Beginning with the line below that contains "N96Y beside target M15 and E19." and ending with the line that contains "How does the", retype every line exactly. Pictures are not copied.
★ ★ ★ ★ ★ ★ ★
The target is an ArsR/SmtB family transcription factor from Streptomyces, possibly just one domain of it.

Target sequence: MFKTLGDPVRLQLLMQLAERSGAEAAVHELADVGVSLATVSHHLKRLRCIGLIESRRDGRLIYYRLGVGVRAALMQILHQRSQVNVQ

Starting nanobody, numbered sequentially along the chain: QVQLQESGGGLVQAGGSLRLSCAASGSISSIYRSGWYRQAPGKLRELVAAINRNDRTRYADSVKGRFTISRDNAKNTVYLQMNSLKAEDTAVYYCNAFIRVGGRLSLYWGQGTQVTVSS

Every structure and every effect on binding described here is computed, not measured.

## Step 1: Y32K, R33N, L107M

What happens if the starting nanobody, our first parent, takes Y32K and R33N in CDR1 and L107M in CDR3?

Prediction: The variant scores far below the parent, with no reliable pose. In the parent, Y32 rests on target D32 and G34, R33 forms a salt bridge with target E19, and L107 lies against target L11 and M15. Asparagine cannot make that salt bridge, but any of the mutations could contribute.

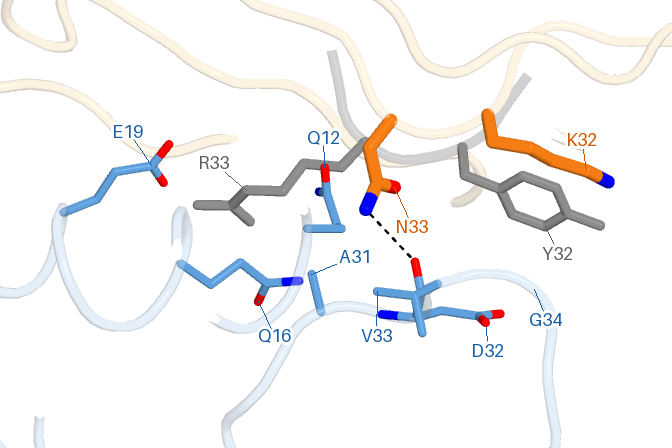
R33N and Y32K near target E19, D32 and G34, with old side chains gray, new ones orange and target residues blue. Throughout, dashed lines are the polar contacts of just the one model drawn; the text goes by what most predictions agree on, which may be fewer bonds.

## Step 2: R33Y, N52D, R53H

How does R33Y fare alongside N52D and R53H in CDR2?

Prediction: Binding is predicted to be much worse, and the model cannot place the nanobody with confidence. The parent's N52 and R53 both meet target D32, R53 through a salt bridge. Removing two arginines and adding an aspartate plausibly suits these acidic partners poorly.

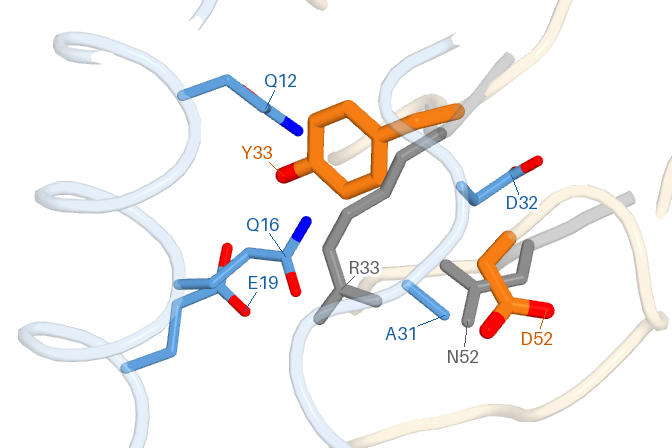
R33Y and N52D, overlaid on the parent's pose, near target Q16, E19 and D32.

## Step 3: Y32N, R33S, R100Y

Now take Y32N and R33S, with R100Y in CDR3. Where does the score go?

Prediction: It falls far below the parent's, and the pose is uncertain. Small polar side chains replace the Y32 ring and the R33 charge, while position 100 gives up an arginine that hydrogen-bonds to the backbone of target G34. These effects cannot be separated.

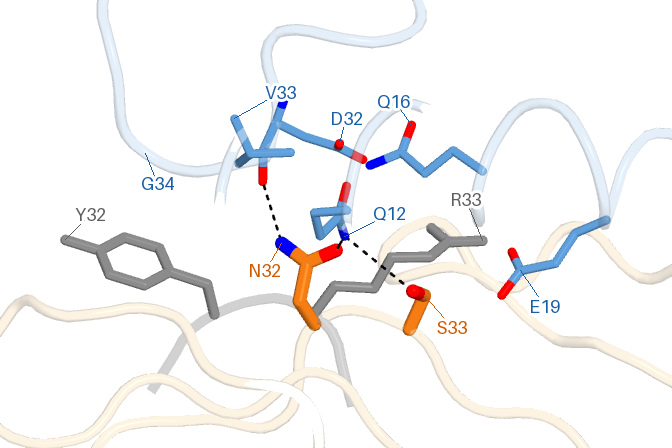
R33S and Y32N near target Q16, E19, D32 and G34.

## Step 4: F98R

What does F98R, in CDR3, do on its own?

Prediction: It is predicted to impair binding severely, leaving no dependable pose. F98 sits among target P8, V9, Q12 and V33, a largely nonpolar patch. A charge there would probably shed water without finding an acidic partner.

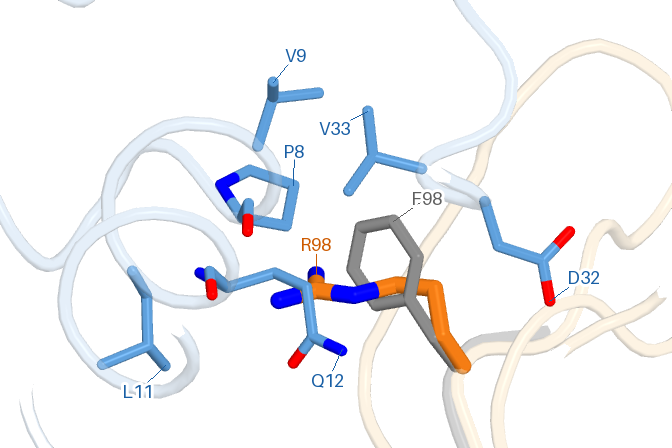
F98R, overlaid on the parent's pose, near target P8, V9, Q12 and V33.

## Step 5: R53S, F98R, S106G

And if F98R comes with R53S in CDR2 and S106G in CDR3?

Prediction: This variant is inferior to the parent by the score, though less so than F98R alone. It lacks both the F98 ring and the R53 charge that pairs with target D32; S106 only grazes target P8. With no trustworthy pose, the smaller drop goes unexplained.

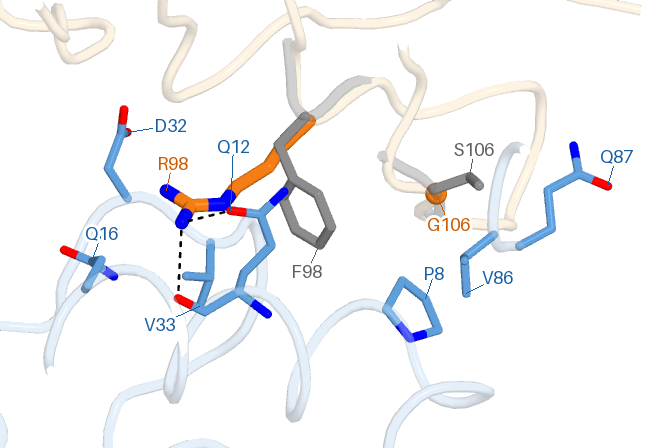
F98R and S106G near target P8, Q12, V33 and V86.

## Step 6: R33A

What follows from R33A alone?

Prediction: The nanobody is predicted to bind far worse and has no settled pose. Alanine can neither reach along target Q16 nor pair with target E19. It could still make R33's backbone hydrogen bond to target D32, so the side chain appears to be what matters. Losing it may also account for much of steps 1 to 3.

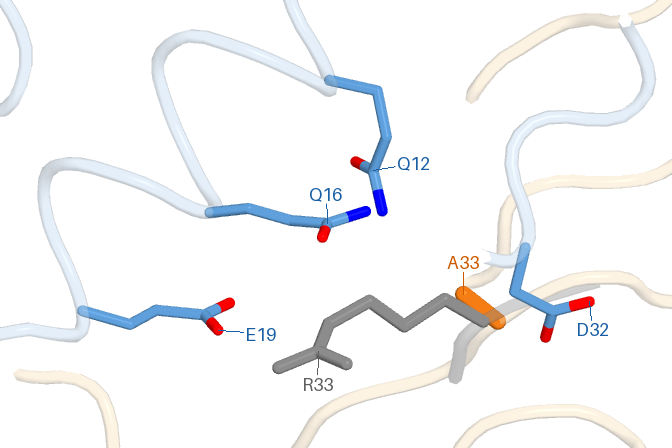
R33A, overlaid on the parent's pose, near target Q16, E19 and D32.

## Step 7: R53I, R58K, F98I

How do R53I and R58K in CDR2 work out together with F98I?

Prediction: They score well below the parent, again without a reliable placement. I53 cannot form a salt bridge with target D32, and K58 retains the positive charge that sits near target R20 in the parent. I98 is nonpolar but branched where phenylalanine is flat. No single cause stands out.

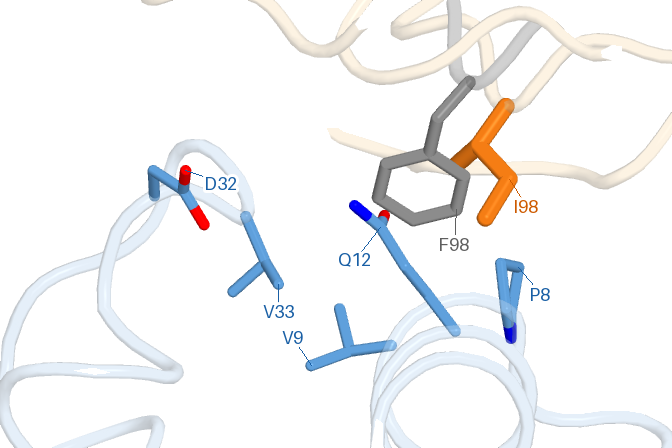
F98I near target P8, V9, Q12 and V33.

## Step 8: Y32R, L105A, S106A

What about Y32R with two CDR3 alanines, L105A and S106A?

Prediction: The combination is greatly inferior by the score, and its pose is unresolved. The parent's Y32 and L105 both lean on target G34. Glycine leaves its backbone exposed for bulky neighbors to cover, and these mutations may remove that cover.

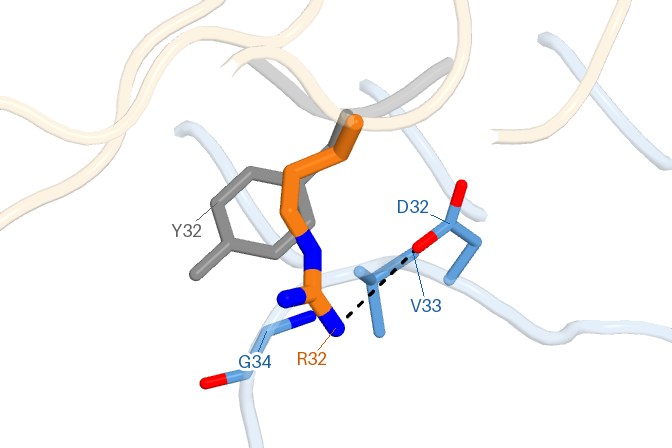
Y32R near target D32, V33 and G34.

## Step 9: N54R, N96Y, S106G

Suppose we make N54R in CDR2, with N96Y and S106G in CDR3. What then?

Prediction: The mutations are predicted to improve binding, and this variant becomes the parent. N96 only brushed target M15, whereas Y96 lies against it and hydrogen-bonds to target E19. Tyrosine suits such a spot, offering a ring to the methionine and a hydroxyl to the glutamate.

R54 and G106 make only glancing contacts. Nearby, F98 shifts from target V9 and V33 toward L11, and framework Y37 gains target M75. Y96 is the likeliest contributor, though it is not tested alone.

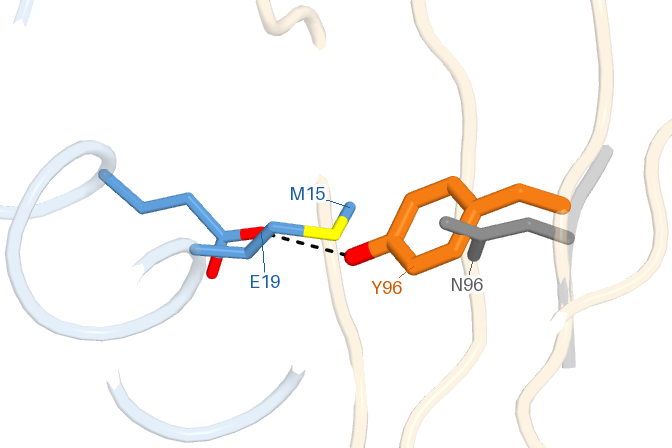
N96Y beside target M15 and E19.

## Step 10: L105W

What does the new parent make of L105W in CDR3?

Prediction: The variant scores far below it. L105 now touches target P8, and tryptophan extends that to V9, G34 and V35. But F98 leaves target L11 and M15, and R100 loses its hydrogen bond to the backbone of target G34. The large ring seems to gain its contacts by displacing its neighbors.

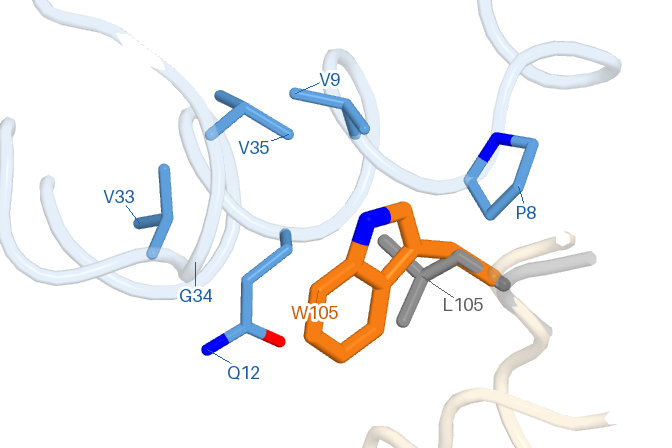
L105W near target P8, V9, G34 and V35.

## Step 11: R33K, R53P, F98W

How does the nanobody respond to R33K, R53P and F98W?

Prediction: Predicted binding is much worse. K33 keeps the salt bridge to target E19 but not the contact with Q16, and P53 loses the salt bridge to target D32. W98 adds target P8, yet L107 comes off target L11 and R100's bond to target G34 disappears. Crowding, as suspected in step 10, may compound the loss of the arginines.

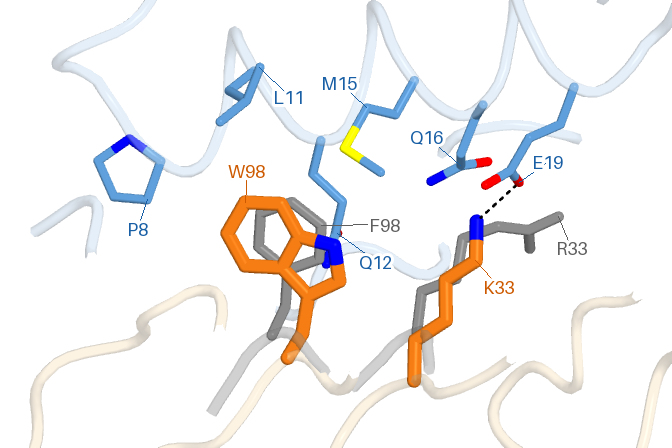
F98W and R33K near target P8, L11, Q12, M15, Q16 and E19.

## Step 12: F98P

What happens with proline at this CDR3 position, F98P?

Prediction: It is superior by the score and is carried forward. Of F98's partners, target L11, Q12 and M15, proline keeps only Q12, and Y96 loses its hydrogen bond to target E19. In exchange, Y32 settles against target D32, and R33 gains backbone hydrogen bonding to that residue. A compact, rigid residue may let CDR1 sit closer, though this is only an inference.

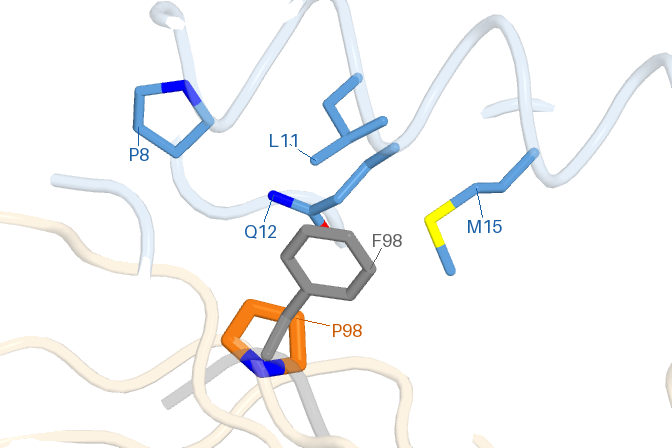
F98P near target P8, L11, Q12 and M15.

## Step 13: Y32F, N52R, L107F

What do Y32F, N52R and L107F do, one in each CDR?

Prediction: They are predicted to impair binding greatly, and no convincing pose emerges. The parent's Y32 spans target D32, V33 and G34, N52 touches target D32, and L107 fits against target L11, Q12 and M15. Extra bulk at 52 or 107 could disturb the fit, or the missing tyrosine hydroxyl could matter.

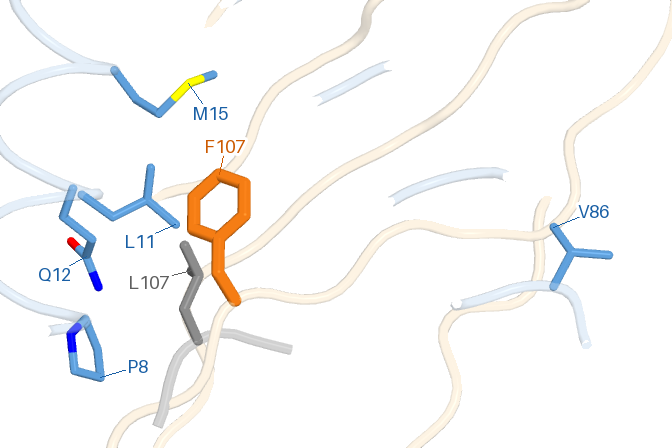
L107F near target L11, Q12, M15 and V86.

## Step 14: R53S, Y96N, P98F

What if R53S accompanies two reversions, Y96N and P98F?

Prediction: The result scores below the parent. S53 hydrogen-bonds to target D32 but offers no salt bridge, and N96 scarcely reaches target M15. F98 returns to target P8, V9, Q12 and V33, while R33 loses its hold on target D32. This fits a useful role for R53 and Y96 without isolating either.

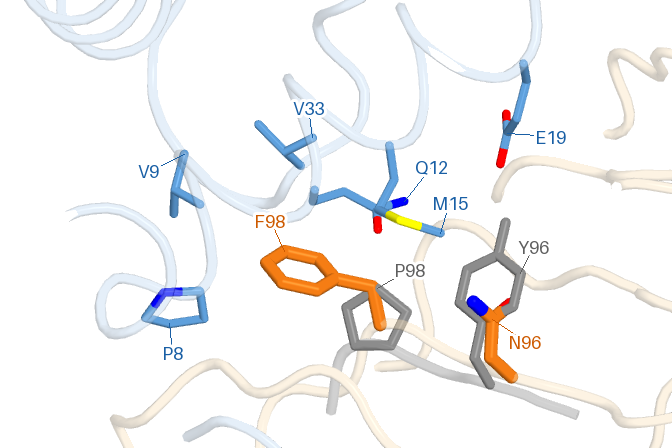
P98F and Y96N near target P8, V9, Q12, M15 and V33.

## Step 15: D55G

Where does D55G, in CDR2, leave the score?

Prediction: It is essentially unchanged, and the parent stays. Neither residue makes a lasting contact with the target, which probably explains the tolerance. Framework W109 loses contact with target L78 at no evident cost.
★ ★ ★ ★ ★ ★ ★
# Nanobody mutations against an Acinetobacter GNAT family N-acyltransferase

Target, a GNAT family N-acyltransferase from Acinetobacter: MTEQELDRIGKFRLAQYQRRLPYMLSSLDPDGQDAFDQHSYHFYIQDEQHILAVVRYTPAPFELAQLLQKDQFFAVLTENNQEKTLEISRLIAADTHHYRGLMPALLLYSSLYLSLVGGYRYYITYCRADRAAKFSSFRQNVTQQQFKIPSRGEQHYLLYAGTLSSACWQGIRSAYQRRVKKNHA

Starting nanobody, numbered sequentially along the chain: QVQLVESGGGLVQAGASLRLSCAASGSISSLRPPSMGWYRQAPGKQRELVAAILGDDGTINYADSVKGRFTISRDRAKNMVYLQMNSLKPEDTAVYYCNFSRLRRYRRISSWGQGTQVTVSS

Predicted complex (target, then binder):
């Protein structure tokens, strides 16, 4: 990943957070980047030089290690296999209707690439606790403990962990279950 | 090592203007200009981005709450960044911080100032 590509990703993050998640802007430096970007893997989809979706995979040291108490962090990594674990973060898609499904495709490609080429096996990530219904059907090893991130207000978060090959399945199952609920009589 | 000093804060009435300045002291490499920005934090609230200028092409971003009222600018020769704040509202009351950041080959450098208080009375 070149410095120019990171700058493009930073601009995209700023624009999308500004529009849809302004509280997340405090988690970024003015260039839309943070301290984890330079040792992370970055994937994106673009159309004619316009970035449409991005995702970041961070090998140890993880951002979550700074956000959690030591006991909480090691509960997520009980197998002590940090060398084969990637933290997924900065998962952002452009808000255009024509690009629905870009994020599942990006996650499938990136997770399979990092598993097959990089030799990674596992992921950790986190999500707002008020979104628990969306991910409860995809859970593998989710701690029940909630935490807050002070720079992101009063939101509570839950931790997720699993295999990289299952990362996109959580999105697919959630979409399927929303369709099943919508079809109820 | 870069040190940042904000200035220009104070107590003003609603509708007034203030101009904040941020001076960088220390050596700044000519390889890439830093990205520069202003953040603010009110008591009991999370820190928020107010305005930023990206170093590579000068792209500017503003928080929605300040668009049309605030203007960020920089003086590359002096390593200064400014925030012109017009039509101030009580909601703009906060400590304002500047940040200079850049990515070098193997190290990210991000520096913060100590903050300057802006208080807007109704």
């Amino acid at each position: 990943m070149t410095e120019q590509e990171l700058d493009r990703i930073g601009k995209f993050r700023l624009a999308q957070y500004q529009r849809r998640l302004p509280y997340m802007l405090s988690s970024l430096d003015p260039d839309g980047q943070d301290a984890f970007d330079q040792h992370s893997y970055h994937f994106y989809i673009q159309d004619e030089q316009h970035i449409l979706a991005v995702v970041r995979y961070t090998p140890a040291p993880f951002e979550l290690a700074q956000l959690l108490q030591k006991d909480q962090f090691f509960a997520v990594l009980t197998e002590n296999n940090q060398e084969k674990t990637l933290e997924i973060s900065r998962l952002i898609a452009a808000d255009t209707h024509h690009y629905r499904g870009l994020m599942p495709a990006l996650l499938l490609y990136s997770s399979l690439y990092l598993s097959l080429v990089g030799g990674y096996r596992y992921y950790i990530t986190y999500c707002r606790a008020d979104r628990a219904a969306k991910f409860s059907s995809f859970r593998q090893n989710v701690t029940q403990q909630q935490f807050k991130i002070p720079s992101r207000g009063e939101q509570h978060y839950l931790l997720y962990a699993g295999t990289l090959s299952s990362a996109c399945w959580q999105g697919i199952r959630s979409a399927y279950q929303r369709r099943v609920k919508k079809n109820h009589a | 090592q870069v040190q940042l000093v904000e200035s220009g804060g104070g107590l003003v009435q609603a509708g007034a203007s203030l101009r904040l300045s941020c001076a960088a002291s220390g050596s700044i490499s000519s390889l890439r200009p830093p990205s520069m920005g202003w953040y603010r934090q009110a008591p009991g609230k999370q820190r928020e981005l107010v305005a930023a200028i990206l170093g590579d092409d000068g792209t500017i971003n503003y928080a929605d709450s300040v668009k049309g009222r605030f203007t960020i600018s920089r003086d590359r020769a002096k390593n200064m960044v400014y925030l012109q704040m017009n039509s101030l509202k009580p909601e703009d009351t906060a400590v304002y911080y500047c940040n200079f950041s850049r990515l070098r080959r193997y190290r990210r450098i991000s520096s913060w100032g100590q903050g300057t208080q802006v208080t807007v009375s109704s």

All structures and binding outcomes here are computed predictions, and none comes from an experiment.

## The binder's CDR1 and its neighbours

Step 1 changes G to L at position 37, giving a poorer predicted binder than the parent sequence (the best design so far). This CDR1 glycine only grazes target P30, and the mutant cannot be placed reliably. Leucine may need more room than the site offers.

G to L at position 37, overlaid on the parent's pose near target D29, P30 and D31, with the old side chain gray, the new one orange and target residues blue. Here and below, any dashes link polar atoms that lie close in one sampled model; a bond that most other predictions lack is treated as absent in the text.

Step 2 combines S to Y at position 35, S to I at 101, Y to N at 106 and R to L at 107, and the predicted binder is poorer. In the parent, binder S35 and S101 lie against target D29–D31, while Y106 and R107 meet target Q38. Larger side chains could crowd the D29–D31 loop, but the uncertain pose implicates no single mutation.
★ ★ ★ ★ ★ ★ ★
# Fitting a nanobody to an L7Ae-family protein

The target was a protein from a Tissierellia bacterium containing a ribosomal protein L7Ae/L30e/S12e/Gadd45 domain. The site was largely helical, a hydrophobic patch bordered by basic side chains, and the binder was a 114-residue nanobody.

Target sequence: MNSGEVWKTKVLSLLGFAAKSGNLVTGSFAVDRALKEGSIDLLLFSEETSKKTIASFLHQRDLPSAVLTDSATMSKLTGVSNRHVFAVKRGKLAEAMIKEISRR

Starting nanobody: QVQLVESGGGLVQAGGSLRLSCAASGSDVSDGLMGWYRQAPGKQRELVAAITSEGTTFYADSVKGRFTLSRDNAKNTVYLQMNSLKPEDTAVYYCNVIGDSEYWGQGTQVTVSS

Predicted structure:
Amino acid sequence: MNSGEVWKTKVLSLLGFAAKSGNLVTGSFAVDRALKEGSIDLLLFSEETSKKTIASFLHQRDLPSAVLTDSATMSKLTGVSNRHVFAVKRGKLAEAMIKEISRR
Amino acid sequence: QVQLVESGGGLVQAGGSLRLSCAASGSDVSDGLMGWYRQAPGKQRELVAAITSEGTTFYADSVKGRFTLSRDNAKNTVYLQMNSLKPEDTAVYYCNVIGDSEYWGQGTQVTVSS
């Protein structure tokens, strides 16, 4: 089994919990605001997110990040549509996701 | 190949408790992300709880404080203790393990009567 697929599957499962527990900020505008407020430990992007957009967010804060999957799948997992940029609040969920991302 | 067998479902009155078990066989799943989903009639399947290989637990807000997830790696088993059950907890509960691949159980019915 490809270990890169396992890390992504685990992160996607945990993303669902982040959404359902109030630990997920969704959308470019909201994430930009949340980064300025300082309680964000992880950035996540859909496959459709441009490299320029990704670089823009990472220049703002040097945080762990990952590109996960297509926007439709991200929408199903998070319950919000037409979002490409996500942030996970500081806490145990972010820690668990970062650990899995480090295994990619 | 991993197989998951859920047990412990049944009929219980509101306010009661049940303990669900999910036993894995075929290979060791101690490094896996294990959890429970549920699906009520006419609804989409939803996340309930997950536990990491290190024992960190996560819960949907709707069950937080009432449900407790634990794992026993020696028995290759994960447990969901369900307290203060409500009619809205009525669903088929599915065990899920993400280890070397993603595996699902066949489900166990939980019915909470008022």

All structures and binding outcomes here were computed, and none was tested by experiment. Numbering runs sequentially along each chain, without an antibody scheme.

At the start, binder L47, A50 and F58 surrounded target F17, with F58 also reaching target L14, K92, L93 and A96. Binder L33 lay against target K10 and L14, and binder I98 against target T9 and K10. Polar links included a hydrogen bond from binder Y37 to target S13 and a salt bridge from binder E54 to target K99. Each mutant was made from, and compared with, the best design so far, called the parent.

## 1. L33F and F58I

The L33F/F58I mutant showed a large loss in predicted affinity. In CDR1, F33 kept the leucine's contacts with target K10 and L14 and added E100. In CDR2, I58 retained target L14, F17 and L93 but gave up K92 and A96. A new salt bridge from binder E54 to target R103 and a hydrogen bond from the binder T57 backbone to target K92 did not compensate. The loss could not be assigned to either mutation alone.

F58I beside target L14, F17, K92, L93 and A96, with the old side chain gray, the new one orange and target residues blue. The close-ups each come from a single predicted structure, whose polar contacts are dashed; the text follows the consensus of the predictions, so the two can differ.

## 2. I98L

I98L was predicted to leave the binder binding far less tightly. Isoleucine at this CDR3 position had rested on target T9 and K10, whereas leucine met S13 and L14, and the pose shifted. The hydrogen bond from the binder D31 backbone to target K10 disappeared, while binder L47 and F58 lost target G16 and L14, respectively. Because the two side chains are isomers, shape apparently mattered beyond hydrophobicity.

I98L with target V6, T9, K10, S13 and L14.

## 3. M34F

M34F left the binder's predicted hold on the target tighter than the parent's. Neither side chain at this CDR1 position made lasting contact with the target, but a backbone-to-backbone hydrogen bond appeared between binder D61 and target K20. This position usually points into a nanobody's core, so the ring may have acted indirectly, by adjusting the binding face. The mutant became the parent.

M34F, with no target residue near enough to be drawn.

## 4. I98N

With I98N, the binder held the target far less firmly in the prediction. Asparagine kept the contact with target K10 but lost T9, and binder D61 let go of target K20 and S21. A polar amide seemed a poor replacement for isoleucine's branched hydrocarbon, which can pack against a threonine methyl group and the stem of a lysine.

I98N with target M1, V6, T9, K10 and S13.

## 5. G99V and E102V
★ ★ ★ ★ ★ ★ ★
SOLVED PROBLEM
N96Y beside target M15 and E19.

## Step 10: L105W

What does the new parent make of L105W in CDR3?

Prediction: The variant scores far below it. L105 now touches target P8, and tryptophan extends that to V9, G34 and V35. But F98 leaves target L11 and M15, and R100 loses its hydrogen bond to the backbone of target G34. The large ring seems to gain its contacts by displacing its neighbors.

L105W near target P8, V9, G34 and V35.

## Step 11: R33K, R53P, F98W

How does the nanobody respond to R33K, R53P and F98W?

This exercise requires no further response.